### What you have to do
All of the data below should be printed again exactly, pictures excluded.

### The data
○ ○ ○ ○ ○
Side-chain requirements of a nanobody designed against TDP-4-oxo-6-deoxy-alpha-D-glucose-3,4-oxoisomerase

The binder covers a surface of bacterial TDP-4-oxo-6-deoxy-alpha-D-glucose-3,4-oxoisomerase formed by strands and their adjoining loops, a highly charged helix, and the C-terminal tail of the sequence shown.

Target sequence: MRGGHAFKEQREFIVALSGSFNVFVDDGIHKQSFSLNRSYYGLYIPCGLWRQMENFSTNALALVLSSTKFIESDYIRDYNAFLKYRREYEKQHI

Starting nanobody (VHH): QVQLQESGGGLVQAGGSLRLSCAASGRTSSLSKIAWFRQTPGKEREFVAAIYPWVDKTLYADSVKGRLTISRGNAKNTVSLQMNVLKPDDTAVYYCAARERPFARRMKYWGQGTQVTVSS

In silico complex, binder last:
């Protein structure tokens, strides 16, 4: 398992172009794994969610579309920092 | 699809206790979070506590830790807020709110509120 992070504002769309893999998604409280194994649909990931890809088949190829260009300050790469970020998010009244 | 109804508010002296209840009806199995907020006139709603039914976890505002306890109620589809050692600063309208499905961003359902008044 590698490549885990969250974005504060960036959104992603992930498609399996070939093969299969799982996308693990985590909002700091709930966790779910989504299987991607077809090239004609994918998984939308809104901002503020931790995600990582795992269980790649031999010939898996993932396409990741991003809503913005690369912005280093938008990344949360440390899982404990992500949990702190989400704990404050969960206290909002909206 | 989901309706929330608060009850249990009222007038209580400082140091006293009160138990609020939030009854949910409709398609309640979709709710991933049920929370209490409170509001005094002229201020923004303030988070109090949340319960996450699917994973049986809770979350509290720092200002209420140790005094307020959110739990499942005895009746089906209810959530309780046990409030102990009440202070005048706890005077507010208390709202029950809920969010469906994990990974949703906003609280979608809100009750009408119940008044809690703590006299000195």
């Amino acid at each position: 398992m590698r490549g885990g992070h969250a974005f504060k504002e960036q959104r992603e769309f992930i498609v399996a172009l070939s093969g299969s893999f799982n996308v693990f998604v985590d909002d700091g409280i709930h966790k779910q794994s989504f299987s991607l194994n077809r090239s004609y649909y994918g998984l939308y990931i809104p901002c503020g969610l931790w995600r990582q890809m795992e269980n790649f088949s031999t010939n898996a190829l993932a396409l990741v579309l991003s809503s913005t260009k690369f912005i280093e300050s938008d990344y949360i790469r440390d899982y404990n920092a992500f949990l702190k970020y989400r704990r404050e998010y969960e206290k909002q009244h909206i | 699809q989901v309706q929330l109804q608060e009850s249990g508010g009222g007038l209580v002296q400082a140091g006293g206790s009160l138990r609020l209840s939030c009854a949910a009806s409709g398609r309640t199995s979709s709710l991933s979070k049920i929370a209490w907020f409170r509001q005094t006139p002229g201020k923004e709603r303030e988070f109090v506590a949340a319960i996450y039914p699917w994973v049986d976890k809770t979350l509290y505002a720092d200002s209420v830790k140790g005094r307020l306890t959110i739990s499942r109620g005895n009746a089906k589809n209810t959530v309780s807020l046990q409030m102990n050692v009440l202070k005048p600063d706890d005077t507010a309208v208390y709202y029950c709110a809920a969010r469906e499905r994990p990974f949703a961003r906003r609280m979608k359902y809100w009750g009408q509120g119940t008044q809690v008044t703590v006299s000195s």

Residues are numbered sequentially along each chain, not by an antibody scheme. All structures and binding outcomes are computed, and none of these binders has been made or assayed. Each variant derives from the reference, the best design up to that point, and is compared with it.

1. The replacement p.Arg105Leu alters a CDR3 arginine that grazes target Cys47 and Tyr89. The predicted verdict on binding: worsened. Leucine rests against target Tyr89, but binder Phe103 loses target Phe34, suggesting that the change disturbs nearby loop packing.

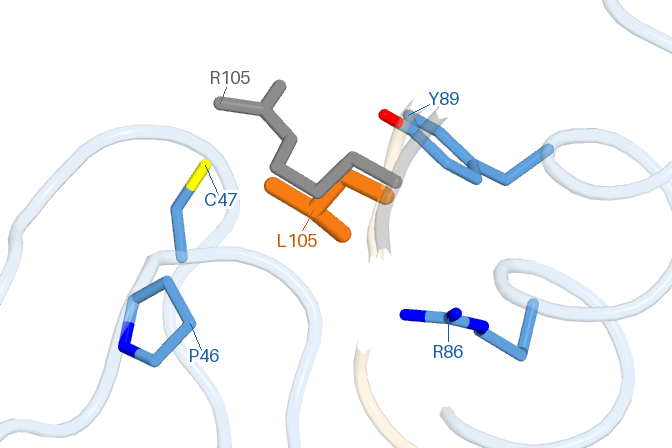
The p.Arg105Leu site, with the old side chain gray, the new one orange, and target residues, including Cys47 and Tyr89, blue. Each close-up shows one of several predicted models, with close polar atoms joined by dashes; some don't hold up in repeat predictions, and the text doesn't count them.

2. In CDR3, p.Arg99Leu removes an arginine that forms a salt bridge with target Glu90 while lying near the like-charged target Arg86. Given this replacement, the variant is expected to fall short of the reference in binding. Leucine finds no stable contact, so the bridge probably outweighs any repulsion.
○ ○ ○ ○ ○
### Exercise result
Side-chain requirements of a nanobody designed against TDP-4-oxo-6-deoxy-alpha-D-glucose-3,4-oxoisomerase

The binder covers a surface of bacterial TDP-4-oxo-6-deoxy-alpha-D-glucose-3,4-oxoisomerase formed by strands and their adjoining loops, a highly charged helix, and the C-terminal tail of the sequence shown.

Target sequence: MRGGHAFKEQREFIVALSGSFNVFVDDGIHKQSFSLNRSYYGLYIPCGLWRQMENFSTNALALVLSSTKFIESDYIRDYNAFLKYRREYEKQHI

Starting nanobody (VHH): QVQLQESGGGLVQAGGSLRLSCAASGRTSSLSKIAWFRQTPGKEREFVAAIYPWVDKTLYADSVKGRLTISRGNAKNTVSLQMNVLKPDDTAVYYCAARERPFARRMKYWGQGTQVTVSS

In silico complex, binder last:
């Protein structure tokens, strides 16, 4: 398992172009794994969610579309920092 | 699809206790979070506590830790807020709110509120 992070504002769309893999998604409280194994649909990931890809088949190829260009300050790469970020998010009244 | 109804508010002296209840009806199995907020006139709603039914976890505002306890109620589809050692600063309208499905961003359902008044 590698490549885990969250974005504060960036959104992603992930498609399996070939093969299969799982996308693990985590909002700091709930966790779910989504299987991607077809090239004609994918998984939308809104901002503020931790995600990582795992269980790649031999010939898996993932396409990741991003809503913005690369912005280093938008990344949360440390899982404990992500949990702190989400704990404050969960206290909002909206 | 989901309706929330608060009850249990009222007038209580400082140091006293009160138990609020939030009854949910409709398609309640979709709710991933049920929370209490409170509001005094002229201020923004303030988070109090949340319960996450699917994973049986809770979350509290720092200002209420140790005094307020959110739990499942005895009746089906209810959530309780046990409030102990009440202070005048706890005077507010208390709202029950809920969010469906994990990974949703906003609280979608809100009750009408119940008044809690703590006299000195």
């Amino acid at each position: 398992m590698r490549g885990g992070h969250a974005f504060k504002e960036q959104r992603e769309f992930i498609v399996a172009l070939s093969g299969s893999f799982n996308v693990f998604v985590d909002d700091g409280i709930h966790k779910q794994s989504f299987s991607l194994n077809r090239s004609y649909y994918g998984l939308y990931i809104p901002c503020g969610l931790w995600r990582q890809m795992e269980n790649f088949s031999t010939n898996a190829l993932a396409l990741v579309l991003s809503s913005t260009k690369f912005i280093e300050s938008d990344y949360i790469r440390d899982y404990n920092a992500f949990l702190k970020y989400r704990r404050e998010y969960e206290k909002q009244h909206i | 699809q989901v309706q929330l109804q608060e009850s249990g508010g009222g007038l209580v002296q400082a140091g006293g206790s009160l138990r609020l209840s939030c009854a949910a009806s409709g398609r309640t199995s979709s709710l991933s979070k049920i929370a209490w907020f409170r509001q005094t006139p002229g201020k923004e709603r303030e988070f109090v506590a949340a319960i996450y039914p699917w994973v049986d976890k809770t979350l509290y505002a720092d200002s209420v830790k140790g005094r307020l306890t959110i739990s499942r109620g005895n009746a089906k589809n209810t959530v309780s807020l046990q409030m102990n050692v009440l202070k005048p600063d706890d005077t507010a309208v208390y709202y029950c709110a809920a969010r469906e499905r994990p990974f949703a961003r906003r609280m979608k359902y809100w009750g009408q509120g119940t008044q809690v008044t703590v006299s000195s």

Residues are numbered sequentially along each chain, not by an antibody scheme. All structures and binding outcomes are computed, and none of these binders has been made or assayed. Each variant derives from the reference, the best design up to that point, and is compared with it.

1. The replacement p.Arg105Leu alters a CDR3 arginine that grazes target Cys47 and Tyr89. The predicted verdict on binding: worsened. Leucine rests against target Tyr89, but binder Phe103 loses target Phe34, suggesting that the change disturbs nearby loop packing.

The p.Arg105Leu site, with the old side chain gray, the new one orange, and target residues, including Cys47 and Tyr89, blue. Each close-up shows one of several predicted models, with close polar atoms joined by dashes; some don't hold up in repeat predictions, and the text doesn't count them.

2. In CDR3, p.Arg99Leu removes an arginine that forms a salt bridge with target Glu90 while lying near the like-charged target Arg86. Given this replacement, the variant is expected to fall short of the reference in binding. Leucine finds no stable contact, so the bridge probably outweighs any repulsion.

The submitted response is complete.